→ Data listing:
>>>>
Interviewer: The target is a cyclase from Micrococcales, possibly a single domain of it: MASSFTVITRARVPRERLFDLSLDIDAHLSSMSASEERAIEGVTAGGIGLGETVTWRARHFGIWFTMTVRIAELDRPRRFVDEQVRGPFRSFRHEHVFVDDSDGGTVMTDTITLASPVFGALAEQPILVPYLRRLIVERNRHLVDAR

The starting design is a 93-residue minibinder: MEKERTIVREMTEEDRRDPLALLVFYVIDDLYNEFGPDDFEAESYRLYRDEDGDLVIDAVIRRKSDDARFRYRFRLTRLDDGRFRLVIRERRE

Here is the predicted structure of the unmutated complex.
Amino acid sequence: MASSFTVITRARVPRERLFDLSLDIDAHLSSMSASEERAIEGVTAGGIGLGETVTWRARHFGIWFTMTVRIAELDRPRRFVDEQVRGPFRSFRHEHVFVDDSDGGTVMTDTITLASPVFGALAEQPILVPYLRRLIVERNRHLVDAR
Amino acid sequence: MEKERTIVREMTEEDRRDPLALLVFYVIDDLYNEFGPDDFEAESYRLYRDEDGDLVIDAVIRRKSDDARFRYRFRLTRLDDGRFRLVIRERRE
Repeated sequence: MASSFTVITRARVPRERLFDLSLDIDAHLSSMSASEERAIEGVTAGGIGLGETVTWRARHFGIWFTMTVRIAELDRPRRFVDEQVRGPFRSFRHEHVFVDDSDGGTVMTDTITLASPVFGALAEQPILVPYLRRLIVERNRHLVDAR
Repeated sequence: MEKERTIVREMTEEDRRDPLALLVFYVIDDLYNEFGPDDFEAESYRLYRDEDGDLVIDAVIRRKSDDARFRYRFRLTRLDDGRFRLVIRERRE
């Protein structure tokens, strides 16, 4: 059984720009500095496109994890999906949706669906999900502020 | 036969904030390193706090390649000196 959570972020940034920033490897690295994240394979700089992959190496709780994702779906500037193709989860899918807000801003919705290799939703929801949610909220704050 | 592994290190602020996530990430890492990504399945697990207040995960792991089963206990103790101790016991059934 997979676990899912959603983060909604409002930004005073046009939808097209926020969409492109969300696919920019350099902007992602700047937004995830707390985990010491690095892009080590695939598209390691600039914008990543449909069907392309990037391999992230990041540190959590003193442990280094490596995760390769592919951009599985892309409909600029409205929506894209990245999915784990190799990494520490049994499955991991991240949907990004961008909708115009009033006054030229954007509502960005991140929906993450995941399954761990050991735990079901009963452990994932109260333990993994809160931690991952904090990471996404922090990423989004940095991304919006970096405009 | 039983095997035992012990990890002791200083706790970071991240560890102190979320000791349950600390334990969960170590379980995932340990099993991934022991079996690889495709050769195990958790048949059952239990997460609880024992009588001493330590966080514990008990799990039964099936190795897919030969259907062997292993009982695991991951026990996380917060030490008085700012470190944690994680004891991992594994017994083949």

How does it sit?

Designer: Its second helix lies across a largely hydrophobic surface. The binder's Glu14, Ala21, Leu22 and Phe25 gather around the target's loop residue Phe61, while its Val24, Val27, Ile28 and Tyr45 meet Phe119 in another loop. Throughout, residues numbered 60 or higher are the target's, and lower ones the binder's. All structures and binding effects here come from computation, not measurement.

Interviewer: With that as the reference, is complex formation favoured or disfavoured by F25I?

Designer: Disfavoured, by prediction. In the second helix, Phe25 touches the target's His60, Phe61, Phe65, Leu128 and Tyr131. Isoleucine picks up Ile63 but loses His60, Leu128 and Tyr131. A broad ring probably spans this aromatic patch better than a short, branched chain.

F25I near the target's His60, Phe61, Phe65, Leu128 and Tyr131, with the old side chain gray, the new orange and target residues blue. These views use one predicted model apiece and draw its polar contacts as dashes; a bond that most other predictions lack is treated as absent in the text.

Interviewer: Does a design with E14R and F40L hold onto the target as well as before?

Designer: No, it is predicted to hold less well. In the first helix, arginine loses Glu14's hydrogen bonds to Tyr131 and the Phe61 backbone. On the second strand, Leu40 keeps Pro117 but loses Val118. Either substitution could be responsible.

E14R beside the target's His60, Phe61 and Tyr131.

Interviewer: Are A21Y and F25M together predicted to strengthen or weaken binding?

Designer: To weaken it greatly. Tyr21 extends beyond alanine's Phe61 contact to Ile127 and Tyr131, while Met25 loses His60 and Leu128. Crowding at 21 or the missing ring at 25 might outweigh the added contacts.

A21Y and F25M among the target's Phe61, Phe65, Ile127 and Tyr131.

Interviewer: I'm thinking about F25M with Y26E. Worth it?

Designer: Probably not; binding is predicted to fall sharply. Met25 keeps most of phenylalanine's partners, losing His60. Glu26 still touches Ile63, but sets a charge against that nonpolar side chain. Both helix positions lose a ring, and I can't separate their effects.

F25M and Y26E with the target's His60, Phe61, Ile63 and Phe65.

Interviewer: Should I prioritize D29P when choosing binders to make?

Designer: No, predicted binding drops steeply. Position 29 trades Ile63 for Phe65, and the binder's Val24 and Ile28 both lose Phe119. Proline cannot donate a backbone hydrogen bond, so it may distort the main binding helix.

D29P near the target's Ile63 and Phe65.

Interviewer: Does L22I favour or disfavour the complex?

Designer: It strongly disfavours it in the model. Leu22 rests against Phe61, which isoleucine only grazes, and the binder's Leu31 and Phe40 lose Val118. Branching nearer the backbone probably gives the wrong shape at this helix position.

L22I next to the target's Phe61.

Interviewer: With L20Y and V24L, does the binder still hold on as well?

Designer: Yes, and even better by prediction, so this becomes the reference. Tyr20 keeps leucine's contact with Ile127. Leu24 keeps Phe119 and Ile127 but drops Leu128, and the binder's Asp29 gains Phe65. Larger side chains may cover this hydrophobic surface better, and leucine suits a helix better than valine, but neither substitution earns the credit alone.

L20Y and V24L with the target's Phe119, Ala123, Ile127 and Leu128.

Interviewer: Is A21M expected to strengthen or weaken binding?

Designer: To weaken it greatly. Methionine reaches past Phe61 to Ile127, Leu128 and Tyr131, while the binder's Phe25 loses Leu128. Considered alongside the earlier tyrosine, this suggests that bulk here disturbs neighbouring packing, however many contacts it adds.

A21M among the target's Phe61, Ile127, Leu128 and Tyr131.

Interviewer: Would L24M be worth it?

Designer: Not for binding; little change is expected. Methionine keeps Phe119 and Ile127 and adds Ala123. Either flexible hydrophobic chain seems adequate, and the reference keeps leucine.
<<<<
→ Work request:
Output the material above exactly, but only from the line that carries "F25I near the" through the line that carries "Interviewer: Are A21Y".

→ Output of the exercise:
F25I near the target's His60, Phe61, Phe65, Leu128 and Tyr131, with the old side chain gray, the new orange and target residues blue. These views use one predicted model apiece and draw its polar contacts as dashes; a bond that most other predictions lack is treated as absent in the text.

Interviewer: Does a design with E14R and F40L hold onto the target as well as before?

Designer: No, it is predicted to hold less well. In the first helix, arginine loses Glu14's hydrogen bonds to Tyr131 and the Phe61 backbone. On the second strand, Leu40 keeps Pro117 but loses Val118. Either substitution could be responsible.

E14R beside the target's His60, Phe61 and Tyr131.

Interviewer: Are A21Y and F25M together predicted to strengthen or weaken binding?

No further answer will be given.